Teymoor Nabili 25:33
That’s a really interesting concept, but it doesn’t quite answer the question that I asked. And that is, the question is that the one of the major problems that we have…
Rory Sutherland 25:42
It’s central to the question, because a lot of these things started in the wrong place, unconsciously. People aren’t thinking, ‘How do I solve the problem?’ They’re thinking, ‘How can I solve the problem in a way that I get credit for solving it?’
Teymoor Nabili 25:56
That’s not the question I’m asking. I mean, I’m just wondering, where we have a corporate sector, and and indeed, an entire capitalist mindset that says, profit is paramount. I’m wondering, is there a way we can bring your thinking and your theories and the study of behavioural science to reframe human value and say, actually, profit is not necessarily more important than the–
Rory Sutherland 26:22
I’ll give you a very interesting example where I actually came up with an idea which showed there’s not necessarily a conflict. Here are two very interesting things. If you ask people to do you a favour, strangely, they tend to end up liking you more. And therefore the most underused thing that businesses do is simply asking people nicely, because the economic assumption assumes that nobody will change their behaviour without an incentive to do so.
The second thing is an example where a company was giving away a very good offer. And I can’t tell you what it is because it’s confidential, unfortunately. And I said, ‘Why don’t you build a recycling requirement into the offer, you can only have this saving if you commit to recycling the product you’re purchasing’. And they said, but that’ll make the offer less attractive. I said, No, in the world of Alchemy, actually imposing an ask increases the perceived value of a saving.
Teymoor Nabili 27:22
Explain that.
Rory Sutherland 27:22
It’s, you could call it the effort reward heuristic, that the value of something is affected by the actual effort we put into acquiring.

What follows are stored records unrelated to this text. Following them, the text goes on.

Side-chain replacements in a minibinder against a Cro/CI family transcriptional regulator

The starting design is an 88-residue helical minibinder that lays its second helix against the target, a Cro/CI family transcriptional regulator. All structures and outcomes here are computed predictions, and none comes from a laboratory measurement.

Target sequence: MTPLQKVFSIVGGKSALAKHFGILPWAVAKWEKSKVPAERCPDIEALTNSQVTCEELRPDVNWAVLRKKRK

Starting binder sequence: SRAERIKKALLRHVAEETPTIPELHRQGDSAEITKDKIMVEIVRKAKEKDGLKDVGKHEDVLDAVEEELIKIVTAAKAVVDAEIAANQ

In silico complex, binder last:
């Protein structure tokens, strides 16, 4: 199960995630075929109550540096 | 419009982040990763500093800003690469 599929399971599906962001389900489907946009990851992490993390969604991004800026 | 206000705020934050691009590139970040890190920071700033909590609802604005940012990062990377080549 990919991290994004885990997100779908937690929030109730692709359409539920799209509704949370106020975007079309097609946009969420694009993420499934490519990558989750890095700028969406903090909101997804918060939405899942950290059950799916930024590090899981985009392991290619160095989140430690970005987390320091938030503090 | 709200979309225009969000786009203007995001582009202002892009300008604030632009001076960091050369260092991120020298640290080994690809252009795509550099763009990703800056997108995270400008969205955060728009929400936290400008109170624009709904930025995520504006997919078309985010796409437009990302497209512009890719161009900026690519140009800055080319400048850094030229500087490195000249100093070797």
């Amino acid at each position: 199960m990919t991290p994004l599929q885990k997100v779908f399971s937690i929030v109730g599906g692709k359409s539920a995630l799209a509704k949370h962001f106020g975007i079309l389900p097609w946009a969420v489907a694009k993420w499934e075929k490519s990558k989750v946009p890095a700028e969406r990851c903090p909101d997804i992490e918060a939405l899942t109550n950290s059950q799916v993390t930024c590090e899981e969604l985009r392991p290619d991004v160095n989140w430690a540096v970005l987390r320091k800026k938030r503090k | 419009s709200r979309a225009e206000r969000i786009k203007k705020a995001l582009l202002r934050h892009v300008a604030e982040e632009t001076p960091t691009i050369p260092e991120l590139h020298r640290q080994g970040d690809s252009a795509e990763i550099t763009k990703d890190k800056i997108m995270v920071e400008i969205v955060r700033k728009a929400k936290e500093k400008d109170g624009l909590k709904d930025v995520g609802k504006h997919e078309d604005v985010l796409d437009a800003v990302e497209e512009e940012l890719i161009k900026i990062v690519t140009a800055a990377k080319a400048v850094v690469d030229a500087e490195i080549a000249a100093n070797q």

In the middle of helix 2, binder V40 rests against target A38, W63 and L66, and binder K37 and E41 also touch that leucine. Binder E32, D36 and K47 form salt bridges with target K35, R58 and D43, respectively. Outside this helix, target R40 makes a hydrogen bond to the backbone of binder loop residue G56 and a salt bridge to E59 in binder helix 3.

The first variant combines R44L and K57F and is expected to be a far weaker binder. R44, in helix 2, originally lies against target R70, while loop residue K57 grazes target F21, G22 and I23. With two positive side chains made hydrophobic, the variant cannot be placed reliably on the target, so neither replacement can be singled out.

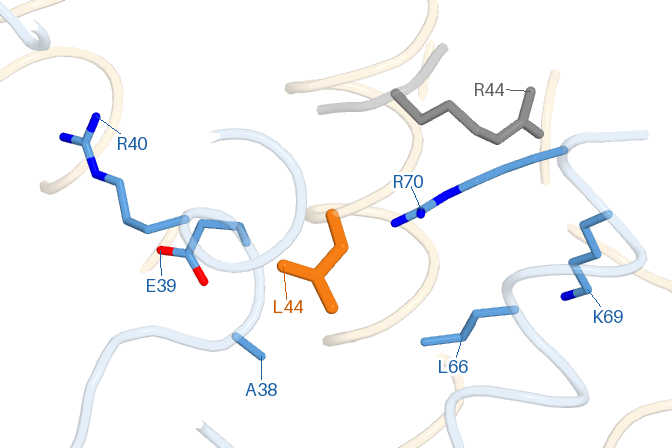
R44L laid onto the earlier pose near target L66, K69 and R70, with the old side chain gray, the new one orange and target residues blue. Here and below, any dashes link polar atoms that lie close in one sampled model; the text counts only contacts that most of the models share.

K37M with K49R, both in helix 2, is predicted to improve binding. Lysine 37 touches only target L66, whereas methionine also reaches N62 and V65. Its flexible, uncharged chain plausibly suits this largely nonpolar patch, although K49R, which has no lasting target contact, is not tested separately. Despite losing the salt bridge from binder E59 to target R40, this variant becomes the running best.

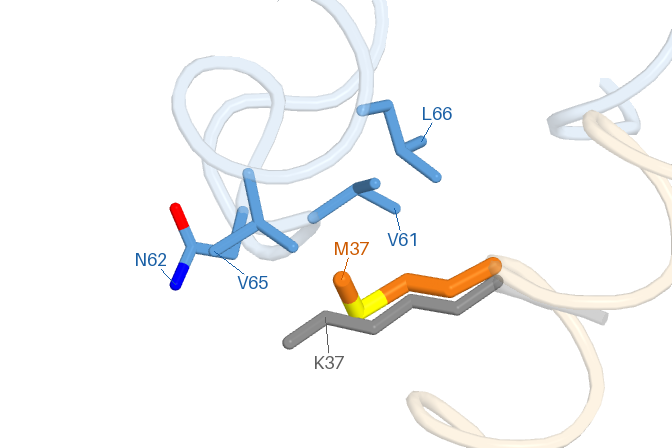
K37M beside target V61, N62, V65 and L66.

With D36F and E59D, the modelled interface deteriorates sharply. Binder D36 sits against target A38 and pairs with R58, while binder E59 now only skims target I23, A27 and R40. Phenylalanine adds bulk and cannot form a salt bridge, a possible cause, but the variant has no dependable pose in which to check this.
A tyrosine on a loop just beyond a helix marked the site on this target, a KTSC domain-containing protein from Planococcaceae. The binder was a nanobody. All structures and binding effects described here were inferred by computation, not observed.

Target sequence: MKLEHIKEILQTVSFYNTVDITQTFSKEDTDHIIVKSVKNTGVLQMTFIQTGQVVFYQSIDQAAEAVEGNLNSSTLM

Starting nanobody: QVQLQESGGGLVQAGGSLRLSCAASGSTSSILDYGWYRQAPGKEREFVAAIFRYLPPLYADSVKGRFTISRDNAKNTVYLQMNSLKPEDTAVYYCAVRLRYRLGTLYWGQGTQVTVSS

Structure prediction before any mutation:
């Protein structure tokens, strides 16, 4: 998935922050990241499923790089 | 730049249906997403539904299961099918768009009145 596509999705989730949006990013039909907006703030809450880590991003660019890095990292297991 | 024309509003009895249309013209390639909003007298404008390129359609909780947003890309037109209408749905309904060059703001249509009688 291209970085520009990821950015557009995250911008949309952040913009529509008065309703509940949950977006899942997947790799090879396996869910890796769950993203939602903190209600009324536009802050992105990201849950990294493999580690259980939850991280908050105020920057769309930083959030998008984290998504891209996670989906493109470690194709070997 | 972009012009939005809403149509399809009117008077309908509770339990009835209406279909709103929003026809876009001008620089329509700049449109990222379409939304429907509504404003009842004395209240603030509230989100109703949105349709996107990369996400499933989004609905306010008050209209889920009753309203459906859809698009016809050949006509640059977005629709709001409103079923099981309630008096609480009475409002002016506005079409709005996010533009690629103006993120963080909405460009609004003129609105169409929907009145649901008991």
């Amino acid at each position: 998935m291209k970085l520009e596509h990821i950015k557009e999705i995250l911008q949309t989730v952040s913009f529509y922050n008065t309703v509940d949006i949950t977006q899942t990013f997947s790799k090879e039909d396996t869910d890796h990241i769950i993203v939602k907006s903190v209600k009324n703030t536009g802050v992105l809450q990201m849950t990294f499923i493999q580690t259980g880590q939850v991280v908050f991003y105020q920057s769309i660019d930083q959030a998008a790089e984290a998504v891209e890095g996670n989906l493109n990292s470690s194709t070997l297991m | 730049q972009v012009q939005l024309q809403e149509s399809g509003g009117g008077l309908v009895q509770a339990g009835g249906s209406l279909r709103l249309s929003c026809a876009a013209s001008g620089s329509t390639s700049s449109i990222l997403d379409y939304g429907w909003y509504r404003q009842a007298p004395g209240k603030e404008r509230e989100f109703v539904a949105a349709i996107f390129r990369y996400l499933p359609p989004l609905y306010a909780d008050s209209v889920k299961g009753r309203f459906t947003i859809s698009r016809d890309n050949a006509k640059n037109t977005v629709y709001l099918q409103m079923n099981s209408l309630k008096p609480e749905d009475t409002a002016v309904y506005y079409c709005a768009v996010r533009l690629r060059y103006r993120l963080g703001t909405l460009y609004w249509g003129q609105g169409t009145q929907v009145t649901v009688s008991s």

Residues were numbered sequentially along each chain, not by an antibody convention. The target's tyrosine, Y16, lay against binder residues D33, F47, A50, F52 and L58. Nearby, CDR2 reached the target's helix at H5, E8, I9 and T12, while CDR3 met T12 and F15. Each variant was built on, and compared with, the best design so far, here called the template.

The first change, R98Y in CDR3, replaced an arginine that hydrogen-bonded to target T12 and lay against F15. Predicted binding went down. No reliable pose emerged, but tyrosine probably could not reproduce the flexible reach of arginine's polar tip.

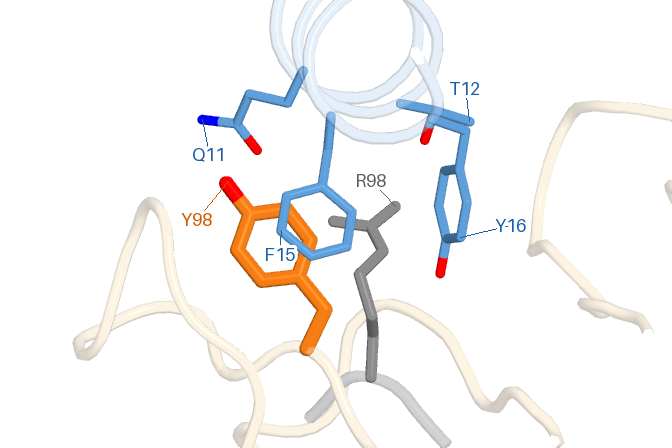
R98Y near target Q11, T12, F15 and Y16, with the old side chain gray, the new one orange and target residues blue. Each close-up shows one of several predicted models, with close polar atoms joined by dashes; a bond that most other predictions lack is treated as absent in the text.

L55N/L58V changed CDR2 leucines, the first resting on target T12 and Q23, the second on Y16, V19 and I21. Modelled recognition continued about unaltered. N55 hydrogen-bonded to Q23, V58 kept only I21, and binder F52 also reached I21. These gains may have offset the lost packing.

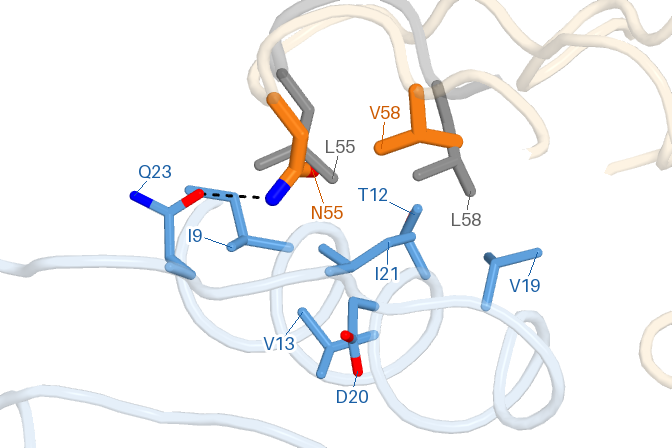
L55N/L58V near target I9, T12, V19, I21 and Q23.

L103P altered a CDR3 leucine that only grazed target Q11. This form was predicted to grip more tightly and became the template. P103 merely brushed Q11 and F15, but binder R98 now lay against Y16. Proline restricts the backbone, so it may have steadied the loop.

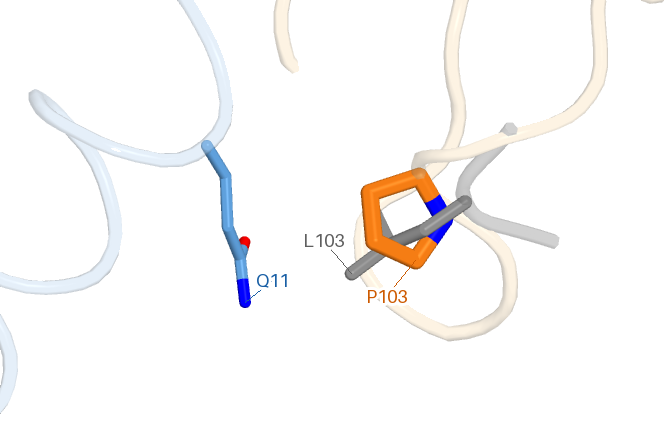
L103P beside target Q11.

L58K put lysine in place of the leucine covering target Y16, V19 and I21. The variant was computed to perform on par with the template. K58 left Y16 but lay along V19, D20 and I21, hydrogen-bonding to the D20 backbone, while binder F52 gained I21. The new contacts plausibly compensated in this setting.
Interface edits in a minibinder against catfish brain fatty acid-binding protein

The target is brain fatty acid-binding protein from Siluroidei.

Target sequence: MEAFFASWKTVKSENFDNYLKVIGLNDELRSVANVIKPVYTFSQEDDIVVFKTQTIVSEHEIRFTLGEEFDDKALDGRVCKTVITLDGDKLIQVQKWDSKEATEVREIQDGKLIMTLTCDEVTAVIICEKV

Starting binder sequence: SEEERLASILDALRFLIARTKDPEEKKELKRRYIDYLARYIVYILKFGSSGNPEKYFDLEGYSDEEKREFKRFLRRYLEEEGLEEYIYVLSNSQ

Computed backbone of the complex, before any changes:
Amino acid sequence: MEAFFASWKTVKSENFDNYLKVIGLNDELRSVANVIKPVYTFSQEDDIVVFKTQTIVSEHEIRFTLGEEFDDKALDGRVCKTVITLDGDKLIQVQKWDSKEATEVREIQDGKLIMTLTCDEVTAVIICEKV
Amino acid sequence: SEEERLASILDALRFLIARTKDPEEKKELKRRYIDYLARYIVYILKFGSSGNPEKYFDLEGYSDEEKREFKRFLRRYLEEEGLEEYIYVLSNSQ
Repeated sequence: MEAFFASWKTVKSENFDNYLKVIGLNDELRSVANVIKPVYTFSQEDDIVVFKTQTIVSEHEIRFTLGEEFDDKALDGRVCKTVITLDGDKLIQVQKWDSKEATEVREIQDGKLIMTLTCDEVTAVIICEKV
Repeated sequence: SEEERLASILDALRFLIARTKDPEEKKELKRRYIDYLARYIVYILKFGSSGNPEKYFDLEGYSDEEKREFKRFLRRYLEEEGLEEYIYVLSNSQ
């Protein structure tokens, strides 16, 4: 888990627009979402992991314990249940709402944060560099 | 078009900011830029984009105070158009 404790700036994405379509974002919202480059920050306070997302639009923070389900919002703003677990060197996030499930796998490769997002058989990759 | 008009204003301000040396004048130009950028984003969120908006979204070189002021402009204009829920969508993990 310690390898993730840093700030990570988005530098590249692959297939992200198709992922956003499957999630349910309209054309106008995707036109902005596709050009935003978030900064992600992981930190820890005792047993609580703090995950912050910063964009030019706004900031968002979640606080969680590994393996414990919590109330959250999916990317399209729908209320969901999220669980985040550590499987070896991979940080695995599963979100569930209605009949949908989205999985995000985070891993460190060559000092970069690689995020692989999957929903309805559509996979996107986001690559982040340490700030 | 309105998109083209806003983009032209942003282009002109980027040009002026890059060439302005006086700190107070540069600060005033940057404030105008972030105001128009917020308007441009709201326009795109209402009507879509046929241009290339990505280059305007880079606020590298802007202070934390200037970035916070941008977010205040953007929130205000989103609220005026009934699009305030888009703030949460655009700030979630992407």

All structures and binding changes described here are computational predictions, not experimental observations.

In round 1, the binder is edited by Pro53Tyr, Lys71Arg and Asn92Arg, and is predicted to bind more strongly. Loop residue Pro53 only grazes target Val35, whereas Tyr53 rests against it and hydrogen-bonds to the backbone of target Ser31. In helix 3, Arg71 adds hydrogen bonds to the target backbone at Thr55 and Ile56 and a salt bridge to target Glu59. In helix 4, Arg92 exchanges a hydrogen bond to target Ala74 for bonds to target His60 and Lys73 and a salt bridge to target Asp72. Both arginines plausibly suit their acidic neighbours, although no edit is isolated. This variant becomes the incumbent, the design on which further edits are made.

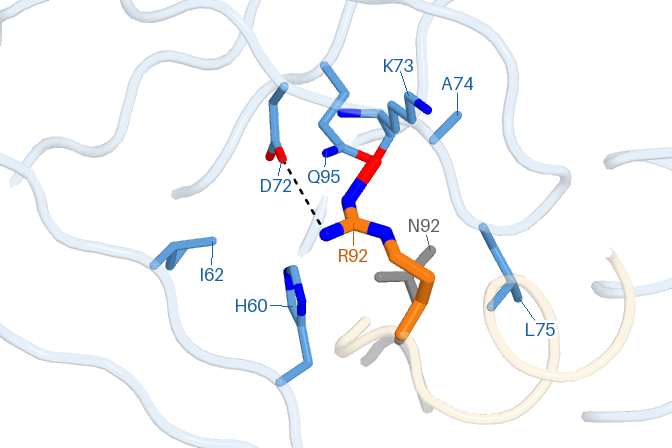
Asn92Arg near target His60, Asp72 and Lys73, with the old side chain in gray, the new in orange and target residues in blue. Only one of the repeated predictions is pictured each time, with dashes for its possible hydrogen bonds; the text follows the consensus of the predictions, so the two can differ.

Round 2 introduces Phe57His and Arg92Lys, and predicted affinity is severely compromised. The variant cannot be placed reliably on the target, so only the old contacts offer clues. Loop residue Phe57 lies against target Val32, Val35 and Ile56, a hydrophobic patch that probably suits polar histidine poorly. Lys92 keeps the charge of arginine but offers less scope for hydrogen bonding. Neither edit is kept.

I’ll give you a lovely example. Pick your own strawberries doesn’t mean the same as cheap strawberries. We tend to assume that we’re getting a deal because of something we’re doing rather than because the strawberries aren’t very good. And so by making, by saying we can give you this 20% discount, but only if you commit to then recycling the product afterwards, the discount has a higher perceived value because of the condition you impose on it. Now that is completely counterintuitive to economic thinking, or narrow, naive rationalist thinking, but it’s a proven psychological bias, which has been shown to work time and time again.
Teymoor Nabili 28:08
And it is is the employment of what you have called Alchemy in your book.
Rory Sutherland 28:12
Don’t assume either or, and don’t assume a zero sum game. It’s a mistake.
Teymoor Nabili 28:17
It’s a fascinating way of thinking, Rory, and I appreciate your explaining to me. And I do hope that your next book will be explaining multiple ways in which we can begin to deploy some of your ideas in the environmental conversation. Rory, I appreciate you talking to me. Thanks very much indeed.
Rory Sutherland 28:32
It’s a pleasure, Teymoor. Thank you very much indeed.